После малярии, шистосомоз является вторым по распространению тропическим заболеванием. В папирусах Древнего Египта было найдено описание болезни с наличием червей в организме, поражением мочеполовой системы, кишечника, примесью крови в моче, поносом.

Палеонтолог Ruffer (1910) в срезах почек египетских мумий (XII до н.э.) при микроскопии обнаружил яйца S. haematobium. Самого возбудителя впервые выявил в мезентериальных венах трупа человека Bilharz в 1851 г. в Каире, назвав его Distoma haematobium. Weinland в 1858г. назвал паразита Schistosoma. Manson в1898г. предложил различать две формы шистосомоза: кишечный и мочеполовой. Он же в 1902 г. обнаружил яйца гельминта с боковым шипом, но название S. mansoni для паразита, выделяющего подобные яйца, ввел Sambon в1907г.
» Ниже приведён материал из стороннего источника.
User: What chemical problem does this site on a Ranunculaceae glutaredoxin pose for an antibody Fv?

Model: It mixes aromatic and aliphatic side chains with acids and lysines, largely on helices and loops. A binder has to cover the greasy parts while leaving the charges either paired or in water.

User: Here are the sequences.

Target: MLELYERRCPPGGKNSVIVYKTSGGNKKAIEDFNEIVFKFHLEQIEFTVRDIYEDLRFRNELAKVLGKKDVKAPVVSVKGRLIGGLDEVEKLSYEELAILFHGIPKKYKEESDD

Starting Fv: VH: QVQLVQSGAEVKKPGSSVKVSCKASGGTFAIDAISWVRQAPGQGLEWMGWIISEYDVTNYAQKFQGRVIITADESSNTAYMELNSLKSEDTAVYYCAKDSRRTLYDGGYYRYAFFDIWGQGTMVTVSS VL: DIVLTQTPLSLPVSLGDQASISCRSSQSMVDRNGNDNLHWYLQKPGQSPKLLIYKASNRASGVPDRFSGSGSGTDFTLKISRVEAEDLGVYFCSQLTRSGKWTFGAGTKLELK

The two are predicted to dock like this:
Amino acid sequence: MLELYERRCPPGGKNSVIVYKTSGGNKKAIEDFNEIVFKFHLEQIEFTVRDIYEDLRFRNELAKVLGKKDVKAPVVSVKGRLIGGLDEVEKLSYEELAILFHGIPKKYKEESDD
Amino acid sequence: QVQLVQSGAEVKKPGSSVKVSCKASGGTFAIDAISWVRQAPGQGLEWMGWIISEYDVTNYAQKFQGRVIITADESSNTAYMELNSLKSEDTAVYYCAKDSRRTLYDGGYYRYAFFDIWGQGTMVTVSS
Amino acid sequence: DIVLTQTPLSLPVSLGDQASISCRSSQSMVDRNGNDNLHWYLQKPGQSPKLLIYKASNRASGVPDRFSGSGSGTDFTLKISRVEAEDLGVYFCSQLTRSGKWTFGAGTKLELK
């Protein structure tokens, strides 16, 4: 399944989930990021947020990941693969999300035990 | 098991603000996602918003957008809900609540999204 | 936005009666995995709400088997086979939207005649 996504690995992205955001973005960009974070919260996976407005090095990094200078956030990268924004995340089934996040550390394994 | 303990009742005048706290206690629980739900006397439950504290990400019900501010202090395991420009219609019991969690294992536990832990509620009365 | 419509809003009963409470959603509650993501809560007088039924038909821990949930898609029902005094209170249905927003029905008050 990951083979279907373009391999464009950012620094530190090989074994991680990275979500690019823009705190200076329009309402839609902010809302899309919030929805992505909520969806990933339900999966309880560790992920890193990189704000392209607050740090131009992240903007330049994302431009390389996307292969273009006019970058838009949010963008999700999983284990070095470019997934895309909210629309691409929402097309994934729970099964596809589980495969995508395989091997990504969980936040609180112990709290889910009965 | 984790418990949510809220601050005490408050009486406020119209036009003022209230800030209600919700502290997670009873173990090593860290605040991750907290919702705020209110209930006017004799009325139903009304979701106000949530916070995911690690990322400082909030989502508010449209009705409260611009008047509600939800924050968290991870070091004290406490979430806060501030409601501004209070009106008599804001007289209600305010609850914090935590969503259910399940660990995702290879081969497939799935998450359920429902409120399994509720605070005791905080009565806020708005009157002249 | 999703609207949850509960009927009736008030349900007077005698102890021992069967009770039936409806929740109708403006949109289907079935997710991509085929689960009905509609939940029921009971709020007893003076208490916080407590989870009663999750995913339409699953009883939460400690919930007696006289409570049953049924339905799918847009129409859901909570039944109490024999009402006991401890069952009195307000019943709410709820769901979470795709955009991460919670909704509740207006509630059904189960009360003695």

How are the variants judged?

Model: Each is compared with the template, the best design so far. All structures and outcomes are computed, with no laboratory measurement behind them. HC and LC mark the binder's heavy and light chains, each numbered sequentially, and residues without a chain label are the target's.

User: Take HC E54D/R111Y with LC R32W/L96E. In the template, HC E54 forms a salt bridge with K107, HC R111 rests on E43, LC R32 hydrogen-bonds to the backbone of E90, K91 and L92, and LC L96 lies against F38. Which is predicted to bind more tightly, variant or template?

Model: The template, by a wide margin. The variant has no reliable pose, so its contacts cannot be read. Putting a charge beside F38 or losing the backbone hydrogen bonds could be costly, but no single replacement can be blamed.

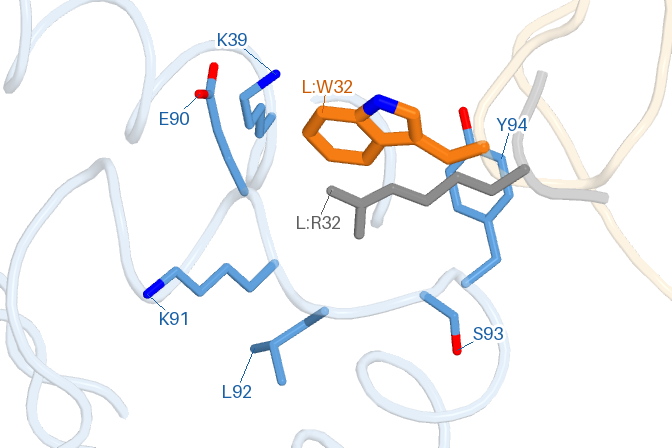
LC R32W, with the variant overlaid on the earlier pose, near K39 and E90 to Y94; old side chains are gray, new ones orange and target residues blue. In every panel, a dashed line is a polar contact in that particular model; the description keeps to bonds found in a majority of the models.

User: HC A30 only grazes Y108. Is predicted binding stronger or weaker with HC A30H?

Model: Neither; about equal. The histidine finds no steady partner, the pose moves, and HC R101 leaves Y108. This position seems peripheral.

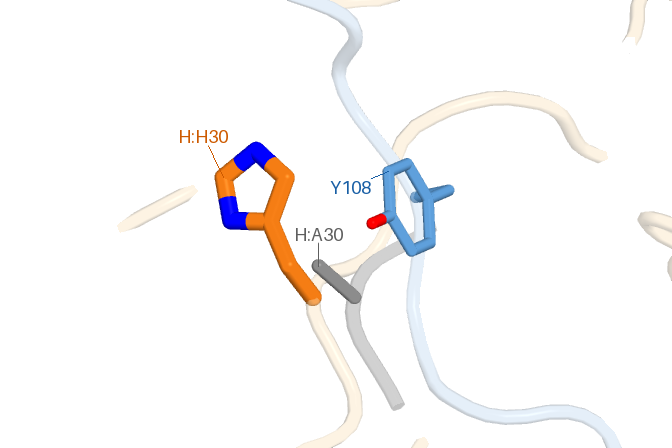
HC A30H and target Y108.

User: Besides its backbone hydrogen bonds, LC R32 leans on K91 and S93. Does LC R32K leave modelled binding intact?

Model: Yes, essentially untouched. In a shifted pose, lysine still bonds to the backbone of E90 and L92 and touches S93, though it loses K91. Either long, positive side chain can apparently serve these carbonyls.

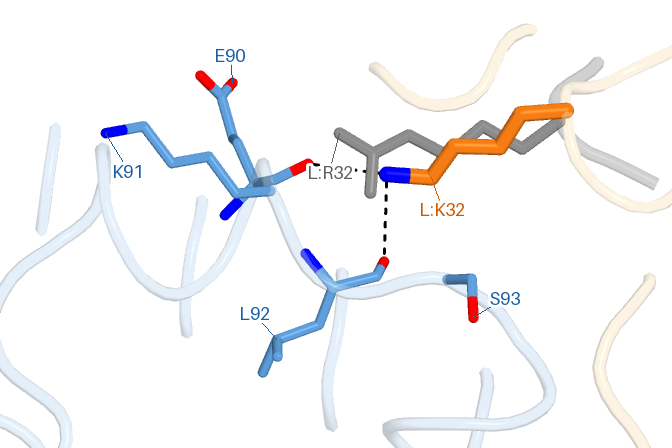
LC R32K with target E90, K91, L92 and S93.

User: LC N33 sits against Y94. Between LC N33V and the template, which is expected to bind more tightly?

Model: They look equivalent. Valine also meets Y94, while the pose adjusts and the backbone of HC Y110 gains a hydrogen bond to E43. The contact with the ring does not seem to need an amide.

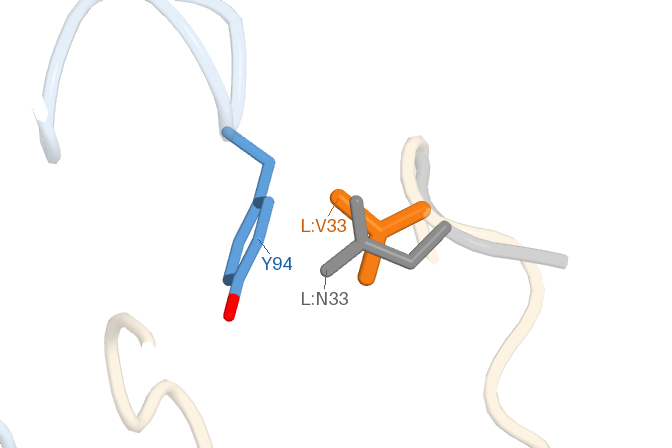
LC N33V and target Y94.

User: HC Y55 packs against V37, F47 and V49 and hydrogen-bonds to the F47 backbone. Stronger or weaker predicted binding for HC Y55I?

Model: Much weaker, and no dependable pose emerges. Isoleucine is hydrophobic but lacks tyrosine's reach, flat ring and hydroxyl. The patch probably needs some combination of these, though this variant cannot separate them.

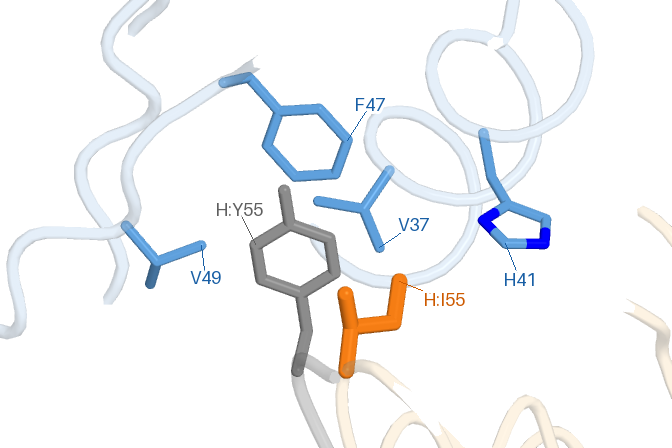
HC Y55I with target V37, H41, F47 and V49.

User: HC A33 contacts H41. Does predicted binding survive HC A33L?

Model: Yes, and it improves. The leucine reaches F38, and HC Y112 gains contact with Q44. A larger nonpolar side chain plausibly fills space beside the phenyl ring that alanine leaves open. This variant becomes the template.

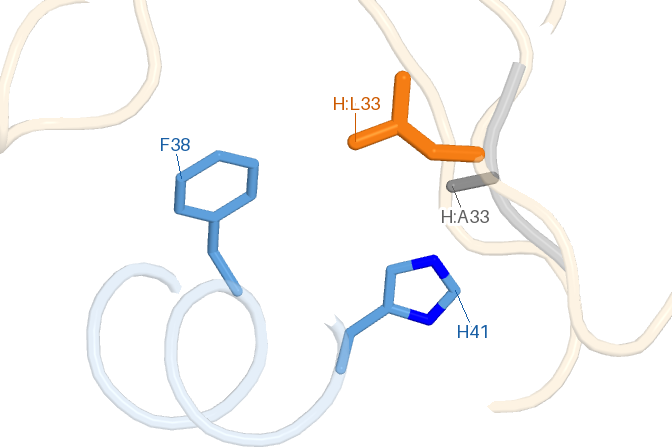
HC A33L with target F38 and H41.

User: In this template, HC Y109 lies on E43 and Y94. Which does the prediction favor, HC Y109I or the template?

Возбудитель японского шистосомоза был описан Katsurada в 1904 г.

Ареал различных форм шистосомоза (другое название бильгарциоз в честь Theodore Bilharz, который впервые идентифицировал Schistosoma hema- tobium(1850) охватывает 74 страны и территории тропического и субтропического пояса, в которых, по данным ВОЗ, число больных достигает 500-600 млн. человек.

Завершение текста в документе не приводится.